Source information =
********
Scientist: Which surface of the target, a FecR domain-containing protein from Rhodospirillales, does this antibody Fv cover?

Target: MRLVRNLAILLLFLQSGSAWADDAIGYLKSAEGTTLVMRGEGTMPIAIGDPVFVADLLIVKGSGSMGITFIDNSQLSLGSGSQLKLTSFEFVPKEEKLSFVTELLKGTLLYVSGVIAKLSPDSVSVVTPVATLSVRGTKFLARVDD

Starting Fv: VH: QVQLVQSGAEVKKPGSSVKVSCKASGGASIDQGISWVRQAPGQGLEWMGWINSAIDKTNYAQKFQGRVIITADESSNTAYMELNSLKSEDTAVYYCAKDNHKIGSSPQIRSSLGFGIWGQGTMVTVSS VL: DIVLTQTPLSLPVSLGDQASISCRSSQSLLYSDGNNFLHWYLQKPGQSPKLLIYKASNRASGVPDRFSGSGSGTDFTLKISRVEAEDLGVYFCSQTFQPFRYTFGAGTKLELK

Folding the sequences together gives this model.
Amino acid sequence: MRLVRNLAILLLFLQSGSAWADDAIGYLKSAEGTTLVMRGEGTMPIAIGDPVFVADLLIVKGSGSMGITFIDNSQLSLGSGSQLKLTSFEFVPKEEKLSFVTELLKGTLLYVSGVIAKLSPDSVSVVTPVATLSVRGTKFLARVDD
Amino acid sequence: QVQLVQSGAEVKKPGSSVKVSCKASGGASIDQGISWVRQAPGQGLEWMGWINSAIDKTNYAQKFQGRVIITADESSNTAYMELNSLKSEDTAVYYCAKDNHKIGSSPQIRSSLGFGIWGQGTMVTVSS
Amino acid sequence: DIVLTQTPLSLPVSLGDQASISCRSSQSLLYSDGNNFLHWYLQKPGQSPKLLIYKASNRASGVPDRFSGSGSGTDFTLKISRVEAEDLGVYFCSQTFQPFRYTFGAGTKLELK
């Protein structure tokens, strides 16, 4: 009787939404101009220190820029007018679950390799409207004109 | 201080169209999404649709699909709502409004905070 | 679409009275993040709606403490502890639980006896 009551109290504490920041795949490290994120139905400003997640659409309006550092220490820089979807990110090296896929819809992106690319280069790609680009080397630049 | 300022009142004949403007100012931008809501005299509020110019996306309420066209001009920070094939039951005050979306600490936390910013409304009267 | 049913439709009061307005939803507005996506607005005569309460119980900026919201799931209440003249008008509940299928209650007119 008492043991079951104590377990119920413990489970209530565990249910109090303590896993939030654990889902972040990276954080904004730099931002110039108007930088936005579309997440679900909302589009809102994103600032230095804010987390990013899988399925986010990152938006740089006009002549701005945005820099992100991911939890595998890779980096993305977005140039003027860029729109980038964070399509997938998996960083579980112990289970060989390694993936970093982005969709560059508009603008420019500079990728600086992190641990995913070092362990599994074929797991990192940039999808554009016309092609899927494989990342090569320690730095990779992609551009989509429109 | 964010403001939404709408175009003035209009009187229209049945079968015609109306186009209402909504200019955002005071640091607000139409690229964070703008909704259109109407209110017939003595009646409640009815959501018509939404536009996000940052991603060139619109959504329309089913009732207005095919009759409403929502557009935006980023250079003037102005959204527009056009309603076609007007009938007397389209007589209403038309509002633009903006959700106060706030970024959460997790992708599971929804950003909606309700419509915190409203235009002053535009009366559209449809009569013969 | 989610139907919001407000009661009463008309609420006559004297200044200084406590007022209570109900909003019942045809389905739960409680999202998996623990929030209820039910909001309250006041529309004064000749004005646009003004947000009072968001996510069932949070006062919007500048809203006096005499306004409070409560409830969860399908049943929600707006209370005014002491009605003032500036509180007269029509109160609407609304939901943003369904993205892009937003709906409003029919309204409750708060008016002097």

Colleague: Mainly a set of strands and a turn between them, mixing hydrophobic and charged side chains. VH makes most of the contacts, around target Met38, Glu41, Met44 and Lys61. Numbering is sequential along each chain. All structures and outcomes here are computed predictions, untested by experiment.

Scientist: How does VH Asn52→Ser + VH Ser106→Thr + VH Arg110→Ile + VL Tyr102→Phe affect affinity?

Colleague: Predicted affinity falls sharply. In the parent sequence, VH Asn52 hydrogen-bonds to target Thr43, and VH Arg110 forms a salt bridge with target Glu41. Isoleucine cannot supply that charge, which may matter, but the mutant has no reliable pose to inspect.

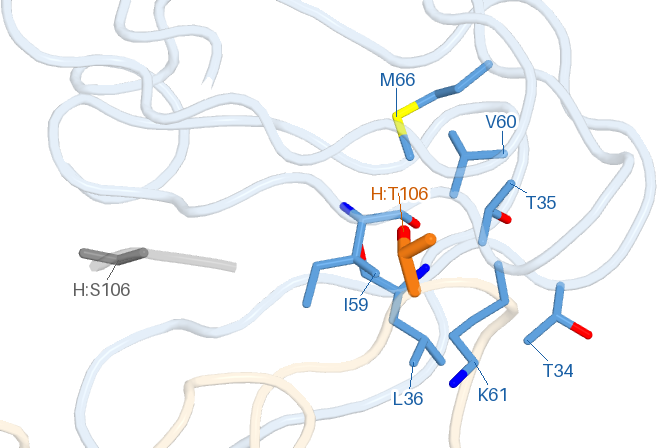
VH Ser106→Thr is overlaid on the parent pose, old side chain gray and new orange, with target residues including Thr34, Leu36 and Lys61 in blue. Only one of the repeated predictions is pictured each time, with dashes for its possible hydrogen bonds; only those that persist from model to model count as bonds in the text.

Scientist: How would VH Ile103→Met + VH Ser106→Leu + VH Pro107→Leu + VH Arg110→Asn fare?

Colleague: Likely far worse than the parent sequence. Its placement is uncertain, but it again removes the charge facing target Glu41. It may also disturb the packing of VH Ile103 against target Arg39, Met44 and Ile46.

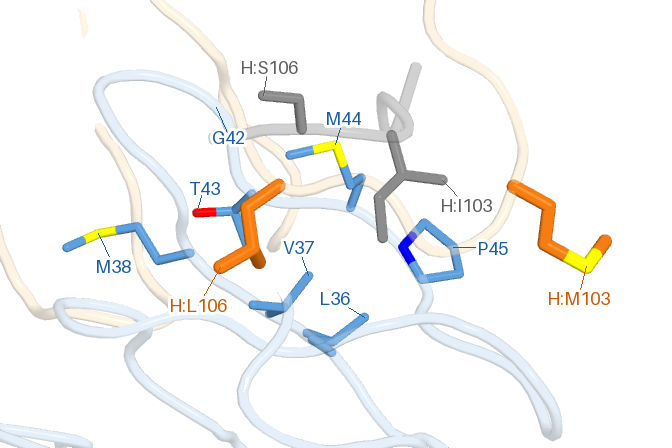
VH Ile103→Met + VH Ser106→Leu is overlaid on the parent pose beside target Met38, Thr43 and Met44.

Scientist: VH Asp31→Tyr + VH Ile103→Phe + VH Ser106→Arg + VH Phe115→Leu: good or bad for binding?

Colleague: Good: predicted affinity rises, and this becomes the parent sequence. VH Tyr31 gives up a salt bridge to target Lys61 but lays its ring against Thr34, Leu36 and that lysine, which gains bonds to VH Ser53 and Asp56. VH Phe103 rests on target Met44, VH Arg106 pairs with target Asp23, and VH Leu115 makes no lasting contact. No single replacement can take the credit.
********
Work instructions = What is needed is an exact copy of every entry, minus the images.

Exercise response =
Scientist: Which surface of the target, a FecR domain-containing protein from Rhodospirillales, does this antibody Fv cover?

Target: MRLVRNLAILLLFLQSGSAWADDAIGYLKSAEGTTLVMRGEGTMPIAIGDPVFVADLLIVKGSGSMGITFIDNSQLSLGSGSQLKLTSFEFVPKEEKLSFVTELLKGTLLYVSGVIAKLSPDSVSVVTPVATLSVRGTKFLARVDD

Starting Fv: VH: QVQLVQSGAEVKKPGSSVKVSCKASGGASIDQGISWVRQAPGQGLEWMGWINSAIDKTNYAQKFQGRVIITADESSNTAYMELNSLKSEDTAVYYCAKDNHKIGSSPQIRSSLGFGIWGQGTMVTVSS VL: DIVLTQTPLSLPVSLGDQASISCRSSQSLLYSDGNNFLHWYLQKPGQSPKLLIYKASNRASGVPDRFSGSGSGTDFTLKISRVEAEDLGVYFCSQTFQPFRYTFGAGTKLELK

Folding the sequences together gives this model.
Amino acid sequence: MRLVRNLAILLLFLQSGSAWADDAIGYLKSAEGTTLVMRGEGTMPIAIGDPVFVADLLIVKGSGSMGITFIDNSQLSLGSGSQLKLTSFEFVPKEEKLSFVTELLKGTLLYVSGVIAKLSPDSVSVVTPVATLSVRGTKFLARVDD
Amino acid sequence: QVQLVQSGAEVKKPGSSVKVSCKASGGASIDQGISWVRQAPGQGLEWMGWINSAIDKTNYAQKFQGRVIITADESSNTAYMELNSLKSEDTAVYYCAKDNHKIGSSPQIRSSLGFGIWGQGTMVTVSS
Amino acid sequence: DIVLTQTPLSLPVSLGDQASISCRSSQSLLYSDGNNFLHWYLQKPGQSPKLLIYKASNRASGVPDRFSGSGSGTDFTLKISRVEAEDLGVYFCSQTFQPFRYTFGAGTKLELK
């Protein structure tokens, strides 16, 4: 009787939404101009220190820029007018679950390799409207004109 | 201080169209999404649709699909709502409004905070 | 679409009275993040709606403490502890639980006896 009551109290504490920041795949490290994120139905400003997640659409309006550092220490820089979807990110090296896929819809992106690319280069790609680009080397630049 | 300022009142004949403007100012931008809501005299509020110019996306309420066209001009920070094939039951005050979306600490936390910013409304009267 | 049913439709009061307005939803507005996506607005005569309460119980900026919201799931209440003249008008509940299928209650007119 008492043991079951104590377990119920413990489970209530565990249910109090303590896993939030654990889902972040990276954080904004730099931002110039108007930088936005579309997440679900909302589009809102994103600032230095804010987390990013899988399925986010990152938006740089006009002549701005945005820099992100991911939890595998890779980096993305977005140039003027860029729109980038964070399509997938998996960083579980112990289970060989390694993936970093982005969709560059508009603008420019500079990728600086992190641990995913070092362990599994074929797991990192940039999808554009016309092609899927494989990342090569320690730095990779992609551009989509429109 | 964010403001939404709408175009003035209009009187229209049945079968015609109306186009209402909504200019955002005071640091607000139409690229964070703008909704259109109407209110017939003595009646409640009815959501018509939404536009996000940052991603060139619109959504329309089913009732207005095919009759409403929502557009935006980023250079003037102005959204527009056009309603076609007007009938007397389209007589209403038309509002633009903006959700106060706030970024959460997790992708599971929804950003909606309700419509915190409203235009002053535009009366559209449809009569013969 | 989610139907919001407000009661009463008309609420006559004297200044200084406590007022209570109900909003019942045809389905739960409680999202998996623990929030209820039910909001309250006041529309004064000749004005646009003004947000009072968001996510069932949070006062919007500048809203006096005499306004409070409560409830969860399908049943929600707006209370005014002491009605003032500036509180007269029509109160609407609304939901943003369904993205892009937003709906409003029919309204409750708060008016002097």

Colleague: Mainly a set of strands and a turn between them, mixing hydrophobic and charged side chains. VH makes most of the contacts, around target Met38, Glu41, Met44 and Lys61. Numbering is sequential along each chain. All structures and outcomes here are computed predictions, untested by experiment.

Scientist: How does VH Asn52→Ser + VH Ser106→Thr + VH Arg110→Ile + VL Tyr102→Phe affect affinity?

Colleague: Predicted affinity falls sharply. In the parent sequence, VH Asn52 hydrogen-bonds to target Thr43, and VH Arg110 forms a salt bridge with target Glu41. Isoleucine cannot supply that charge, which may matter, but the mutant has no reliable pose to inspect.

VH Ser106→Thr is overlaid on the parent pose, old side chain gray and new orange, with target residues including Thr34, Leu36 and Lys61 in blue. Only one of the repeated predictions is pictured each time, with dashes for its possible hydrogen bonds; only those that persist from model to model count as bonds in the text.

Scientist: How would VH Ile103→Met + VH Ser106→Leu + VH Pro107→Leu + VH Arg110→Asn fare?

Colleague: Likely far worse than the parent sequence. Its placement is uncertain, but it again removes the charge facing target Glu41. It may also disturb the packing of VH Ile103 against target Arg39, Met44 and Ile46.

VH Ile103→Met + VH Ser106→Leu is overlaid on the parent pose beside target Met38, Thr43 and Met44.

Scientist: VH Asp31→Tyr + VH Ile103→Phe + VH Ser106→Arg + VH Phe115→Leu: good or bad for binding?

Colleague: Good: predicted affinity rises, and this becomes the parent sequence. VH Tyr31 gives up a salt bridge to target Lys61 but lays its ring against Thr34, Leu36 and that lysine, which gains bonds to VH Ser53 and Asp56. VH Phe103 rests on target Met44, VH Arg106 pairs with target Asp23, and VH Leu115 makes no lasting contact. No single replacement can take the credit.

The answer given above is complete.